CHI HA SPUNTATO LA PENNA DI CYRANO?

Abbiamo diverse possibilità nell’utilizzo del nostro linguaggio. La prima, più usata e più scontata, è quella che prevede l’uso lessicale, tradizionale, delle parole e della composizione delle frasi: una sorta di conformismo letterario. Un linguaggio ereditato non solo dal luogo dove viviamo e non solo dai libri e dagli studi che abbiamo fatto, ma, anche, dall’uso e dalle consuetudini che ci vengono tramandate e che assimiliamo quotidianamente. 

Questo tipo di linguaggio subisce, inevitabilmente, anche i riflessi e le mode  del contesto sociale nel quale si esprime. Siamo tutti reduci da anni zeppi di “cioè” “attimino” “misunderstanding”, perché in una società globale le influenze sono anche esterofile, e ci ritroviamo, oggi, in una epoca nella quale, spesso e volentieri, le parole vengono aiutate e sostenute dall’utilizzo di emoticon, punti esclamativi, dita alzate a mo’ di V di vittoria: un disastroso impoverimento dei nostri vocabolari personali.

Ci ritroviamo così a parlare e a leggere per simboli, una regressione che ci riporta ai datati geroglifici.

Immaginiamo l’esperienza di un gucciniano Cyrano vissuta in un messaggio whatsapp:

“Ma quando sono solo con questo 👃 al 🦶che almeno da 🕰️ da sempre mi precede si spegne la mia 😡 e ricordo con 😓 che a me è quasi 🚫 il 🛌di un 🥰”. 

Si dimenticano le parole acquisendo significati solo attraverso le immagini.
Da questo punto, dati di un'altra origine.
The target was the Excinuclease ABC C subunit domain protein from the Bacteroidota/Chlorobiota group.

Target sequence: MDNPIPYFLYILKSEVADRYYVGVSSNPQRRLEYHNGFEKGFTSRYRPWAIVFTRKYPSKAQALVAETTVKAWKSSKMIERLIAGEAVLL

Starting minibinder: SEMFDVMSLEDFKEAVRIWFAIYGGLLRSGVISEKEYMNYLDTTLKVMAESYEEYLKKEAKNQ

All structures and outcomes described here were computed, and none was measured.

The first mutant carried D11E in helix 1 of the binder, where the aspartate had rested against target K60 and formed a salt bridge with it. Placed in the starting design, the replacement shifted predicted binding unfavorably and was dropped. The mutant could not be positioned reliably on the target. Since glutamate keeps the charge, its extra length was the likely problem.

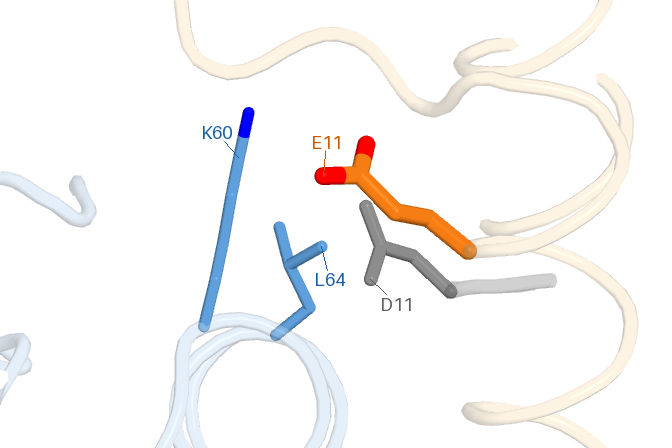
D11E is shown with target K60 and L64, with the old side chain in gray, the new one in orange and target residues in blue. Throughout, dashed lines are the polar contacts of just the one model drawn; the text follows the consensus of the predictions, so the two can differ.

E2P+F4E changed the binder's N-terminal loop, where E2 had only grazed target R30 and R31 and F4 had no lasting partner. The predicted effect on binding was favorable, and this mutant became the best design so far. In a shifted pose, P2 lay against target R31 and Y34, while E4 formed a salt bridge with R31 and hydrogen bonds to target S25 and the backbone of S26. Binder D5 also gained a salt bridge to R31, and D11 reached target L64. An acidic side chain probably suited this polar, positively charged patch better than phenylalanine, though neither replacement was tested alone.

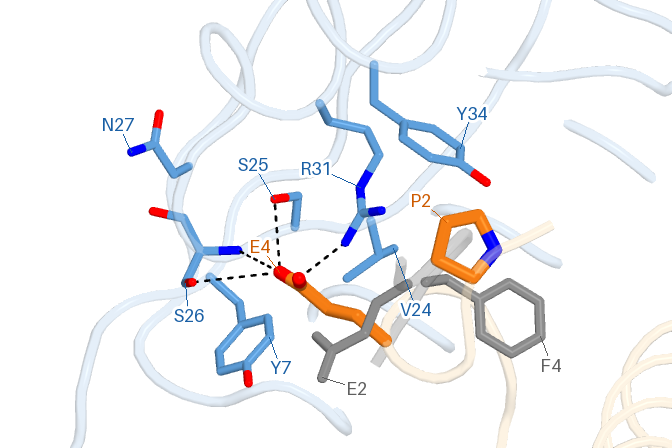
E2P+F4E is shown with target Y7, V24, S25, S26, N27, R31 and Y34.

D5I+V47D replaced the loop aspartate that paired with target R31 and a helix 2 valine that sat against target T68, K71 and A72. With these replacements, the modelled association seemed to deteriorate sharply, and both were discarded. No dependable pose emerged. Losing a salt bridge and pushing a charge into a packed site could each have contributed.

Perdiamo, inevitabilmente, la poesia.

Nel 1989, un giovane Nanni Moretti, alias Michele Apicella in Palombella Rossa, schiaffeggia una giornalista (quindi una professionista delle parole) urlando: “Le parole sono importanti!!!”

E’ vero, le parole sono importanti, ma le parole sono anche macigni, come amava ricordare un noto psicologo dell’apprendimento e proprio perché importanti e macigni, ricorrono all’obbligo di un utilizzo responsabile, non approssimativo e non superficiale rispetto al pubblico a cui sono rivolte.

Una seconda possibilità di utilizzo del nostro linguaggio è invece quella esercitata da chi, per fantasia, preparazione, curiosità intellettiva, riesce a scoprire nuovi significati rivoluzionando la trasposizione delle frasi, sovvertendo i modi di dire. 

Sono quelli che applicano alla parola la geniale banalità dell’uovo di Colombo, lasciando la platea dei dottorati allibita sulla domanda, molto intima e mai espressa, “perchè non ci ho pensato prima”…

In genere chi riesce in una operazione simile, non coincide mai con i titolati, tali o presunti, della filosofia del linguaggio  o della sintassi. 

Ricorderete lo sketch di Totò nel quale, sostituendo l’ordine delle parole, asseriva che ogni limite ha la sua pazienza. Una frase che apparentemente suscitava l’ilarità di chi si beava della conoscenza della frase esatta. Per intenderci come quelli che oggi, sui social, anziché rimanere nel tema del problema esposto, si ergono a correttori grammaticali degli altri. Una putrida prosopopea.

In realtà la sostituzione dell’ordine dei vocaboli, contiene un significato molto più profondo. Il soggetto, nella frase del principe De Curtis, non è più la pazienza, usata, abusata, a disposizione di chiunque, ma è il limite, un confine, oltre il quale non si permettono ingerenze. Una profonda ma sottile differenza che solo pochi possono percepire proprio perché non abituati a dare peso al linguaggio. Sarà per questo ed altro che sui social oggi i limiti si travalicano con tanta facilità?

E’ quindi necessario riappropriarsi della ricerca delle parole, perché la ricerca richiede tempo, concentrazione e riflessione, elementi, tutti, che considerando la scrittura compulsiva dei social, scongiurano la trasformazione delle parole da importanti e macigni in armi.

Disarmiamoci allora, cercando il termine giusto, pensando a quello che si scrive, riflettendo su chi è il destinatario della nostra comunicazione. Facciamolo per quel po’ di rispetto che dobbiamo a noi e al genere umano con cui conviviamo.

Dopo un po’ di esercizio, riusciremo anche a rifare la punta alla penna del beneamato Cyrano.